Task input Block Start
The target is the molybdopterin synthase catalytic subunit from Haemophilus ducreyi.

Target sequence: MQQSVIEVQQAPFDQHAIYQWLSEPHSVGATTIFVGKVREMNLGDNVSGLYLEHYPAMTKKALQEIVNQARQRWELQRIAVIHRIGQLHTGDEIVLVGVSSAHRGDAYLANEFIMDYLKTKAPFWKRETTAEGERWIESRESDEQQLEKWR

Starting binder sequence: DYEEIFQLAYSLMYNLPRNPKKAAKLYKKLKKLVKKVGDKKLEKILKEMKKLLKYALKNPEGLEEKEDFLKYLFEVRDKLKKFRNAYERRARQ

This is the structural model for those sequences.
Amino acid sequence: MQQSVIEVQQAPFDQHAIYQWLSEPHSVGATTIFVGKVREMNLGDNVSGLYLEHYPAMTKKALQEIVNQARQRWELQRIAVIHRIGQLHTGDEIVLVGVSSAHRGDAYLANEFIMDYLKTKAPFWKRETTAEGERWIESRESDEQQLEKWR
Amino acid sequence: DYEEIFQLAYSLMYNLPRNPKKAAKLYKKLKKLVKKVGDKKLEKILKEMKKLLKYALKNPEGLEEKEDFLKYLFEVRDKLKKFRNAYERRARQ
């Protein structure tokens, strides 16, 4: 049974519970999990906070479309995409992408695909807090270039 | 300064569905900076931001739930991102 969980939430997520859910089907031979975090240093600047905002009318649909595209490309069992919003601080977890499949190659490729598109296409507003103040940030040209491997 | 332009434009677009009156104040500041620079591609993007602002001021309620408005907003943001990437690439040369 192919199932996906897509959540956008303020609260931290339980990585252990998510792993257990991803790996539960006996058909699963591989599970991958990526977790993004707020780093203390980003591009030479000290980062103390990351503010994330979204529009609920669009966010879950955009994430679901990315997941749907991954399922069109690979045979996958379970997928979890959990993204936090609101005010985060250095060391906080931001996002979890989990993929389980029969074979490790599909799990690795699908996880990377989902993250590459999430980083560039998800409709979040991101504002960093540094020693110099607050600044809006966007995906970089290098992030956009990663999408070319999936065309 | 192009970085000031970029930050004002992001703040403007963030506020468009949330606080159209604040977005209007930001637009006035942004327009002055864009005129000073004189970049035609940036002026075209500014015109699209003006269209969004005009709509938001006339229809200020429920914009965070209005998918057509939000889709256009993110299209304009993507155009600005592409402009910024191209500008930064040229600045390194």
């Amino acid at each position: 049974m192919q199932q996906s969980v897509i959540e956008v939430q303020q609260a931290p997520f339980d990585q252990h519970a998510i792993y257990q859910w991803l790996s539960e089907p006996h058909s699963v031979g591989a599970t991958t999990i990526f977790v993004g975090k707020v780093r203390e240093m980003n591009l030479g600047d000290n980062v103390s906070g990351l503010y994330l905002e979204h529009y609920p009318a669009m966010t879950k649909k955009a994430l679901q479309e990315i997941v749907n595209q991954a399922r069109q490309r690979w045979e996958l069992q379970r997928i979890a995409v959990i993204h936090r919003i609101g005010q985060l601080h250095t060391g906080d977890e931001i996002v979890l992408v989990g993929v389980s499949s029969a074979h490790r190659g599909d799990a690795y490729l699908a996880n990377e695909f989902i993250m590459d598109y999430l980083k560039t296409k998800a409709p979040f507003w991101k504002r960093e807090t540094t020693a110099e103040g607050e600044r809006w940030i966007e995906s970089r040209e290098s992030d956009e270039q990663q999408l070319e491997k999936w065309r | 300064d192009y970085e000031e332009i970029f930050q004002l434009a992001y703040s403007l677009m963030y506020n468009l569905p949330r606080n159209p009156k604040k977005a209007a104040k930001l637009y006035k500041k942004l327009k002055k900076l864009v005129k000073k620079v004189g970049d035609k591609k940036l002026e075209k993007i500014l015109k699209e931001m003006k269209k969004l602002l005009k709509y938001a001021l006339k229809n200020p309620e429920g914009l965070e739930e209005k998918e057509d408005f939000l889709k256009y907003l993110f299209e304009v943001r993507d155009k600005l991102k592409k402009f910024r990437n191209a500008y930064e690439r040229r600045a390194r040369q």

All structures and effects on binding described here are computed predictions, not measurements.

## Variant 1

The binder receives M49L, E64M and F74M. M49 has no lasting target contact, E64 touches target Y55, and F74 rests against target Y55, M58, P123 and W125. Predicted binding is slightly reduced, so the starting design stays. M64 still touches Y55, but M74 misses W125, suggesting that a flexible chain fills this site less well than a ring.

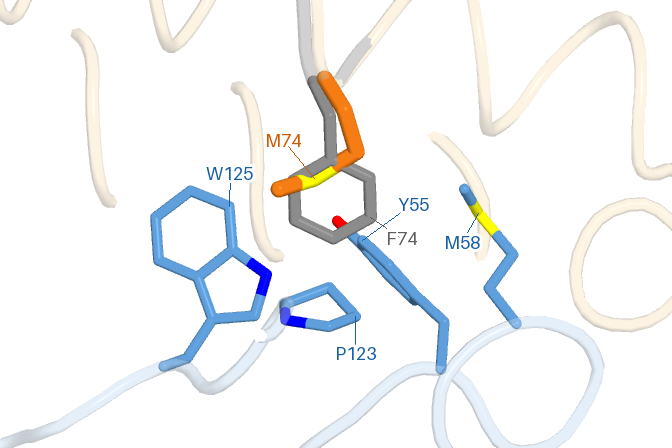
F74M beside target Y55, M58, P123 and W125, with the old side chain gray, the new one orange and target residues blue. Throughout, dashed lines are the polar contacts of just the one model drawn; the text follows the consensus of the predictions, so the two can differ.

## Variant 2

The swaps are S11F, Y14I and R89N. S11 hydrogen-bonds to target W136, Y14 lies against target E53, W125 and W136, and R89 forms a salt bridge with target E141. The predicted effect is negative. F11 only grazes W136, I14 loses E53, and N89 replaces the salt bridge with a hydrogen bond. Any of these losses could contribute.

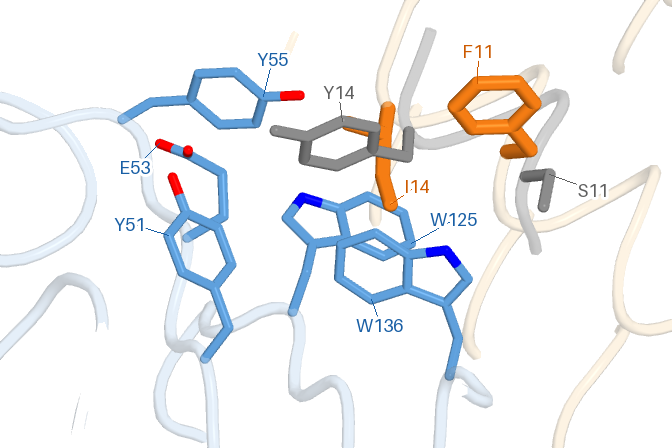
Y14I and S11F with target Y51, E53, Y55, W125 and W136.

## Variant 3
Task input Block End
Work request |
In the material above, find the lines that contain "predictions" and show them.

Exercise solution |
All structures and effects on binding described here are computed predictions, not measurements.
F74M beside target Y55, M58, P123 and W125, with the old side chain gray, the new one orange and target residues blue. Throughout, dashed lines are the polar contacts of just the one model drawn; the text follows the consensus of the predictions, so the two can differ.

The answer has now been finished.